The figure came silently around the bed, reaching out briefly in passing to touch Ce'Nedra's face with lingering, phantom fingertips. Garion could suddenly see the source of that small bell sound. Ce'Nedra's mother wore the two golden acorn earrings of which her daughter was so fond, and the two tiny clappers inside them gave off that faint, musical tinkle whenever she moved her head. For no particular reason, Garion remembered that those same earrings lay on his wife's dressing table back at Riva.

Ce'Vanne reached out her hand to her husband. Ran Borune's face was filled with wonder, and his eyes with tears.

"Ce'Vanne," he said in a trembling whisper, struggling to raise himself from his pillow. He pulled his shaking hand free from Garion's grasp and reached out toward her. For a moment their hands seemed to touch, and then Ran Borune gave a long, quavering sigh, sank back on his pillows, and died.

Ce'Nedra sat for a long time holding her father's hand as the faint, woodland smell and the echo of the little golden bells slowly subsided from the room and the light from the window returned. Finally she placed the wasted hand gently back on the coverlet, rose, and looked around the room with an almost casual air. "It's going to have to be aired out, of course," she said absently. "Maybe some cut flowers to sweeten the air." she smoothed the coverlet at the side of the bed and gravely looked at her father's body. Then she turned. "Oh, Garion," she wailed, suddenly throwing herself into his arms.

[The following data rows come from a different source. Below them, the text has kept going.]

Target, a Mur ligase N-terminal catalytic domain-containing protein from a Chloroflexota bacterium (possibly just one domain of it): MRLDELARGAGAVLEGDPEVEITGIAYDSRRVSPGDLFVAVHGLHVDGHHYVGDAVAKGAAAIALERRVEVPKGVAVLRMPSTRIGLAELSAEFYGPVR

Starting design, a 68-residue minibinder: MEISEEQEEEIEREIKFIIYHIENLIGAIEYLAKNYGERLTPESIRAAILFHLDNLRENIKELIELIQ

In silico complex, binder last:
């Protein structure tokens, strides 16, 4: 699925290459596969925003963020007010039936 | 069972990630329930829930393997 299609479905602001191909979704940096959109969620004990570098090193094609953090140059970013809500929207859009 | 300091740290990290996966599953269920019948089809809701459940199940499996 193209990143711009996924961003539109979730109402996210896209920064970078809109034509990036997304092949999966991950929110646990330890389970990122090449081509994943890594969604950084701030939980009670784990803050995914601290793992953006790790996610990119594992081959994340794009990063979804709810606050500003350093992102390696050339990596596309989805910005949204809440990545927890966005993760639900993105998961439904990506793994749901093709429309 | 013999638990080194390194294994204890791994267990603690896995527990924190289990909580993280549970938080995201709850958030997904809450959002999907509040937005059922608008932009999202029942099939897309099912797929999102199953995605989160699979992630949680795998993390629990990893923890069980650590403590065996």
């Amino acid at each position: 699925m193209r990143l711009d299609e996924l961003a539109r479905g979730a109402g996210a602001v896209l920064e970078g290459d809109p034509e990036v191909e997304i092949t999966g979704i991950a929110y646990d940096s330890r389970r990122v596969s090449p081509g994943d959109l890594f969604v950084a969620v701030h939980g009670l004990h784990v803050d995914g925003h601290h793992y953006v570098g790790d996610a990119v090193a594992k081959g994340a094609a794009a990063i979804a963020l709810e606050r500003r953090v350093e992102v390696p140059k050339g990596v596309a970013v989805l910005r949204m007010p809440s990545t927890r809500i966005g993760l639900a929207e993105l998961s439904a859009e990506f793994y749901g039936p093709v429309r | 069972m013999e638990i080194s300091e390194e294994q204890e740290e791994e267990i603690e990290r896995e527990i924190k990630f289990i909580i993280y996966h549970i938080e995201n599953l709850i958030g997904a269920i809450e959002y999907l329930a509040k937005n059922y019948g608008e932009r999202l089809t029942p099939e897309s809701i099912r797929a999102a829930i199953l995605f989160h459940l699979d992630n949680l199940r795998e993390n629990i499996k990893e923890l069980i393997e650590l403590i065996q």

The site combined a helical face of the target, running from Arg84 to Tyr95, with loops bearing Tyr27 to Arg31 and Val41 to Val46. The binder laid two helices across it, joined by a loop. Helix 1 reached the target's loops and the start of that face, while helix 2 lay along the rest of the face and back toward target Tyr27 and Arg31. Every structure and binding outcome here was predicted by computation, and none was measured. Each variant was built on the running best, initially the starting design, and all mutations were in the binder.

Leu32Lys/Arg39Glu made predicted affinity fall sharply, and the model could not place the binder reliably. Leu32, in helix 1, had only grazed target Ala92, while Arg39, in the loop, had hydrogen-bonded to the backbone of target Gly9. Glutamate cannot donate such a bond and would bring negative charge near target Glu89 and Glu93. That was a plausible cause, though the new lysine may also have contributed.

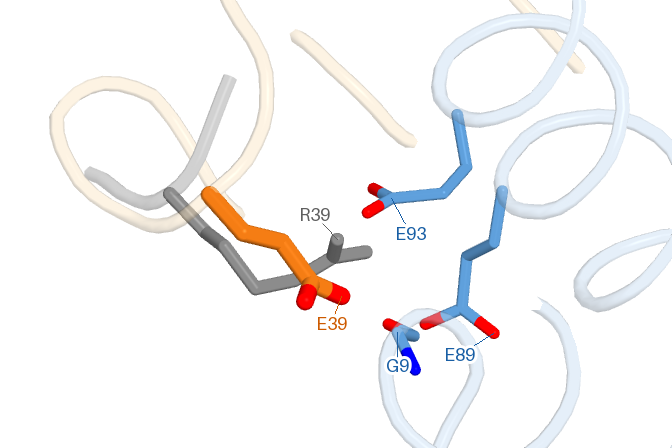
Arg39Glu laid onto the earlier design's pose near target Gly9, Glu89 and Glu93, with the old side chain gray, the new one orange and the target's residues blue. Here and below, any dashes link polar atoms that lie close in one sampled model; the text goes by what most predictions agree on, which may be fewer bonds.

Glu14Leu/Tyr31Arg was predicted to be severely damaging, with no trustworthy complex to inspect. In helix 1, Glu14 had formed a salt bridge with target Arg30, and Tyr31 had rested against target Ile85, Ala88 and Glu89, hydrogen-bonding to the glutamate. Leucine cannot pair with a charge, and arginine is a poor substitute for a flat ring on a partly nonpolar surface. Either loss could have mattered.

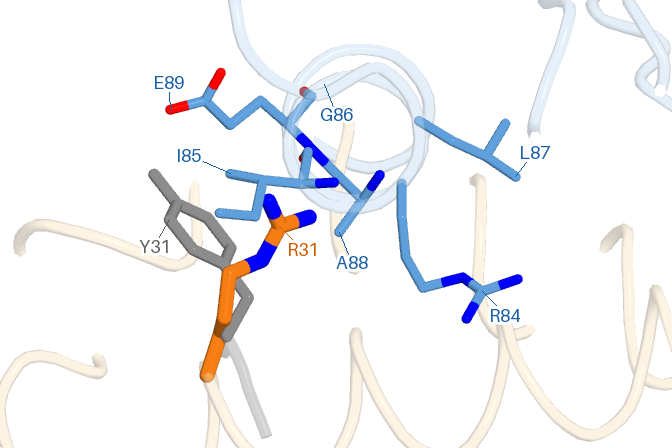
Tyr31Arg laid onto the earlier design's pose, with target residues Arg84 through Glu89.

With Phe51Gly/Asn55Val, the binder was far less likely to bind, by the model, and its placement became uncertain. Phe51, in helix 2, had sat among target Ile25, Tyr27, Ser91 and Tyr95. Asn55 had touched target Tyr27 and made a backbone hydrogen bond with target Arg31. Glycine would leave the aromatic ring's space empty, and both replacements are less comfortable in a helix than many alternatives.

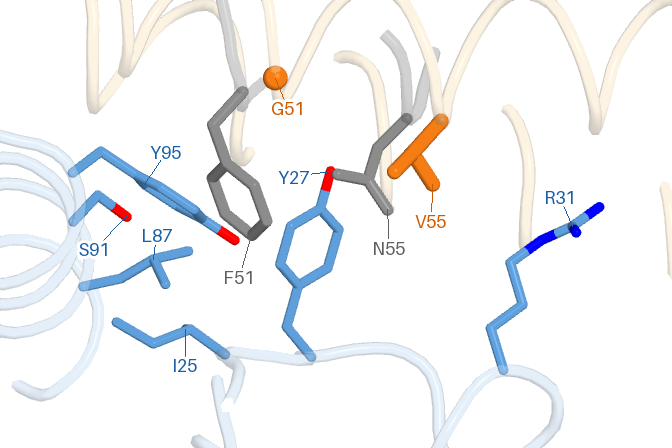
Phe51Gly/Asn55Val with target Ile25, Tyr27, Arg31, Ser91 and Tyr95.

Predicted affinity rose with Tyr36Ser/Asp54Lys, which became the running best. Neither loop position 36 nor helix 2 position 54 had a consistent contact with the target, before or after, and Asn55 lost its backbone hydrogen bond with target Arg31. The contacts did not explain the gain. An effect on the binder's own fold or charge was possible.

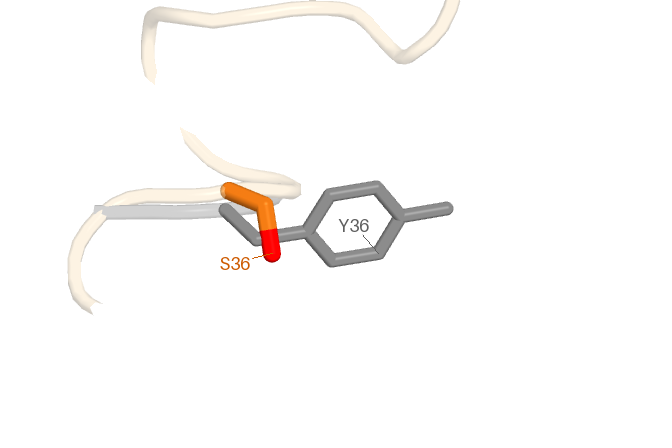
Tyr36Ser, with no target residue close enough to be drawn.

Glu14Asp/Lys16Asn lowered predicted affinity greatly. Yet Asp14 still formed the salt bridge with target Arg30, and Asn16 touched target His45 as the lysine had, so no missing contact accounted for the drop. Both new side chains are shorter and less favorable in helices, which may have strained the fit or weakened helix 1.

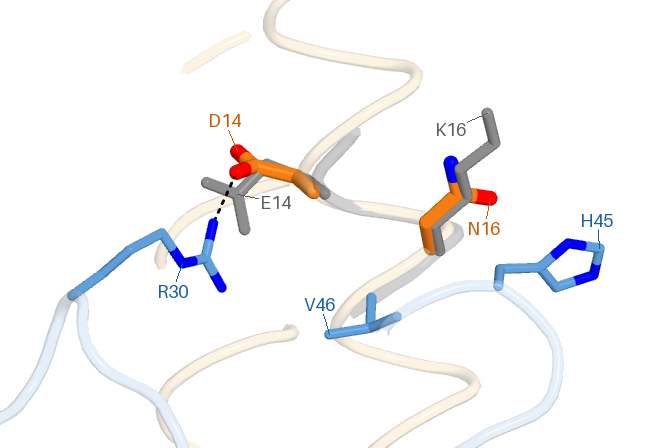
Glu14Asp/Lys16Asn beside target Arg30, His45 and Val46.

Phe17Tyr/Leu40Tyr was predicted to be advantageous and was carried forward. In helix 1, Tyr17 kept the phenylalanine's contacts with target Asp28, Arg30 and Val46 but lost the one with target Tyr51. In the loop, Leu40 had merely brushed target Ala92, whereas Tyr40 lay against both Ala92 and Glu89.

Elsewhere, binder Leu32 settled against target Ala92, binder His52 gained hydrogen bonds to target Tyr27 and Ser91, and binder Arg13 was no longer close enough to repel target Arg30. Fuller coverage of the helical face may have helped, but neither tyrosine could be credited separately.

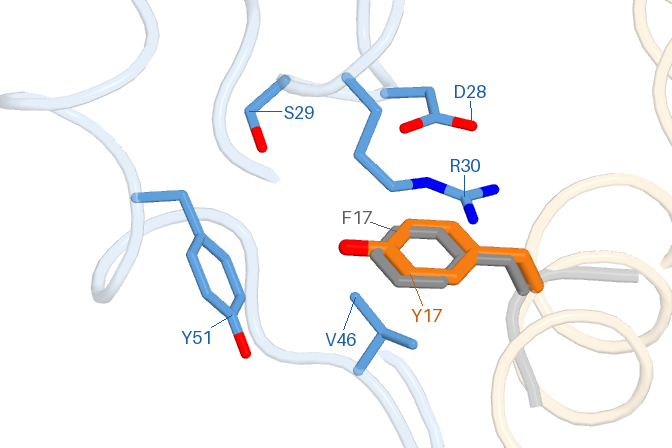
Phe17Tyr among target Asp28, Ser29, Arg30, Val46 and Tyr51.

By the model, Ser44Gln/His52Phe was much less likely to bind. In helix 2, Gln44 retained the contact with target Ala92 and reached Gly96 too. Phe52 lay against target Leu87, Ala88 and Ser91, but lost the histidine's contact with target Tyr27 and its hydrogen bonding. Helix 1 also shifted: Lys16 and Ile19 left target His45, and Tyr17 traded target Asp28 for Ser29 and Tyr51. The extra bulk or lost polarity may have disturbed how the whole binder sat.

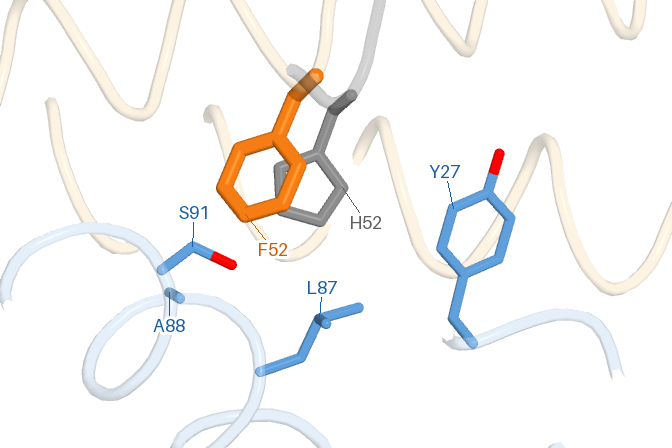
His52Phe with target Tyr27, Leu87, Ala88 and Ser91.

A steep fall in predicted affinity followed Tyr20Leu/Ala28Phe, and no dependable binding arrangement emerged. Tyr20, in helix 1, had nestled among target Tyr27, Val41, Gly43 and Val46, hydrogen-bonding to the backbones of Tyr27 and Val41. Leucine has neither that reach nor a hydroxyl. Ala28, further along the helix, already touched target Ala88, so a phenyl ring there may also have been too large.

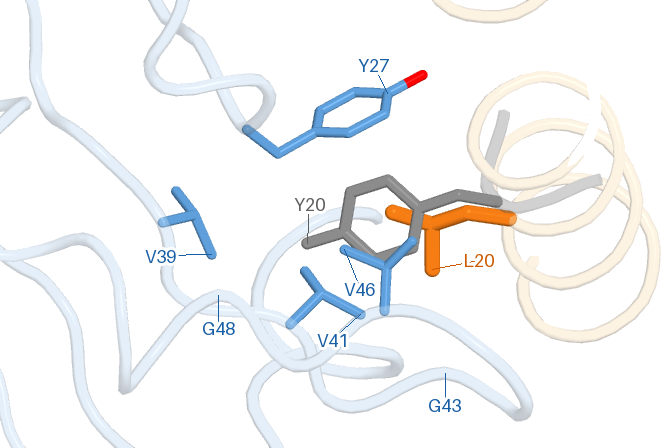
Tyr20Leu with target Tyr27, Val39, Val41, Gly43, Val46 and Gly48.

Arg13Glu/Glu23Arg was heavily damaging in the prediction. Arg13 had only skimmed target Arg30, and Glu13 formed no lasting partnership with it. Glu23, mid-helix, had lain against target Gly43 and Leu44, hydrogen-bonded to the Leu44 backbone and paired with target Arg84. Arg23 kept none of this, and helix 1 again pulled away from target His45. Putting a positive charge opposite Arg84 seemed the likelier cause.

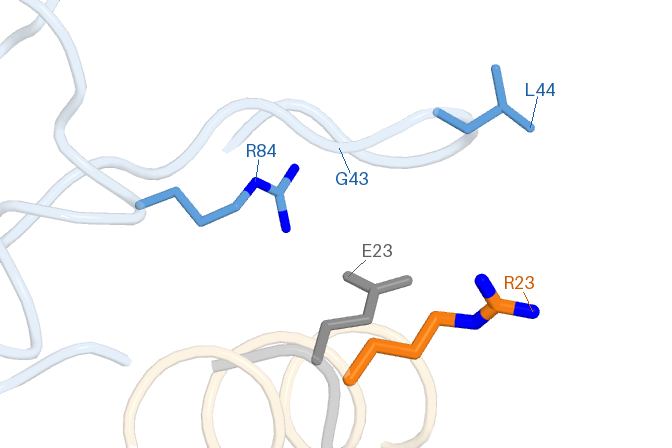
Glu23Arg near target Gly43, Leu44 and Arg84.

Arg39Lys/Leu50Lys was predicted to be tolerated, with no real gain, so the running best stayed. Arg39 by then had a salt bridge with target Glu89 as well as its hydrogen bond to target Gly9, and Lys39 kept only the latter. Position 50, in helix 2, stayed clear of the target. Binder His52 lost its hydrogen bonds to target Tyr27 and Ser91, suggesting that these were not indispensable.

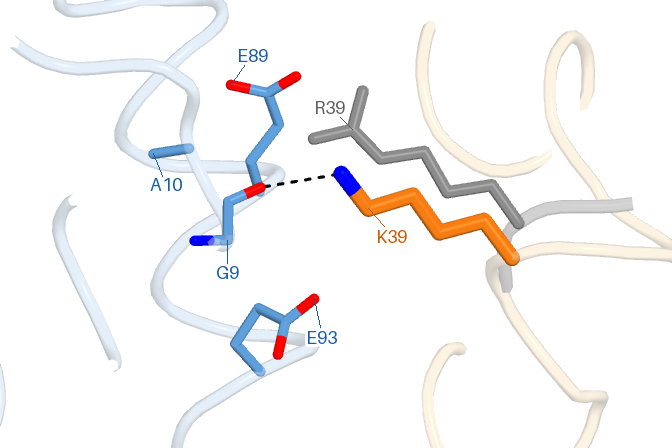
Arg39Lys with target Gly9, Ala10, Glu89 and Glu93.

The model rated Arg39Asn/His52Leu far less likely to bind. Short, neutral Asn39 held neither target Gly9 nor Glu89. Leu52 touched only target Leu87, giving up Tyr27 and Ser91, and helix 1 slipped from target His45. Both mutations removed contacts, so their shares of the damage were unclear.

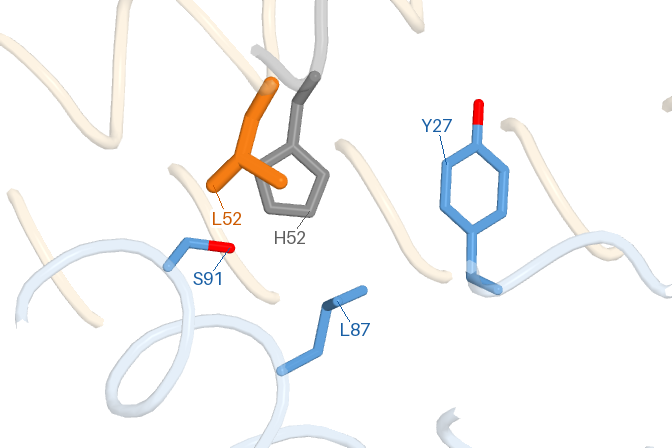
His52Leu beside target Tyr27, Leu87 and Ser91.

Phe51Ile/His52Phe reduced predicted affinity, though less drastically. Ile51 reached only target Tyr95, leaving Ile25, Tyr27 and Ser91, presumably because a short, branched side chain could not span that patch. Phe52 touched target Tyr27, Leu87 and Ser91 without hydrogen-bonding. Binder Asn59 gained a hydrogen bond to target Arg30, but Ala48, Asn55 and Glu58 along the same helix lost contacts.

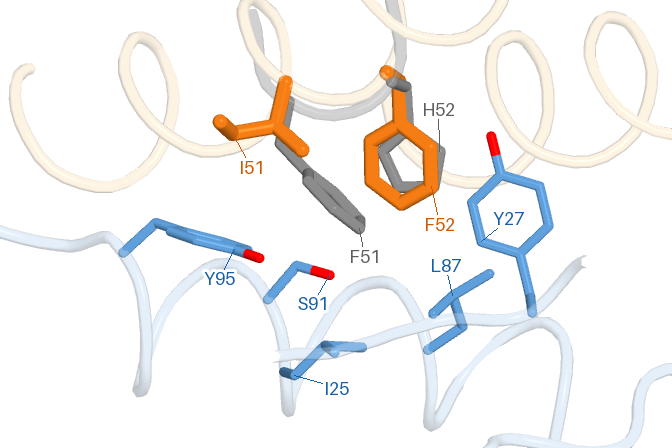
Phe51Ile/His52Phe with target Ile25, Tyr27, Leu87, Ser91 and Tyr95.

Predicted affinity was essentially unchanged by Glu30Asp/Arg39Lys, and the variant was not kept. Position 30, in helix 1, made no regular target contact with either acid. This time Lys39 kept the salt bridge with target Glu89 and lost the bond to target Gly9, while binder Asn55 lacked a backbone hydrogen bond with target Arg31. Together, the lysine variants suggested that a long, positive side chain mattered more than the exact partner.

Garion held her, smoothing her hair and feeling the shaking of her tiny body against him and looking all the while at the still, peaceful face of the Emperor of Tolnedra. It may have been some trick of the light, but it almost seemed that there was a smile on Ran Borune's lips.

CHAPTER ELEVEN

The state funeral for Emperor Ran Borune XXIII of the Third Borune Dynasty took place a few days later in the Temple of Nedra, Lion God of the Empire. The temple was a huge marble building not far from the Imperial Palace. The altar was backed by a vast fan of pure, beaten gold, with the head of a lion in its center. Directly in front of the altar stood the simple marble bier of Ce'Nedra's father. The late Emperor lay in calm repose, covered from the neck down by a cloth of gold. The column-lined inner hall of the temple was filled to overflowing as the members of the great families vied with one another, not so much to pay their respects to Ran Borune, but rather to display the opulence of their clothing and the sheer weight of their personal adornment.Garion and Ce'Nedra, both dressed in deepest mourning, sat beside General Varana at the front of the vast hall as the eulogies were delivered. Tolnedran politics dictated that a representative of each of the major houses should speak upon this sad occasion. The speeches, Garion suspected, had been prepared long in advance. They were all quite flowery and tiresome, and each one seemed to be directed at the point that, although Ran Borune was gone, the Empire lived on.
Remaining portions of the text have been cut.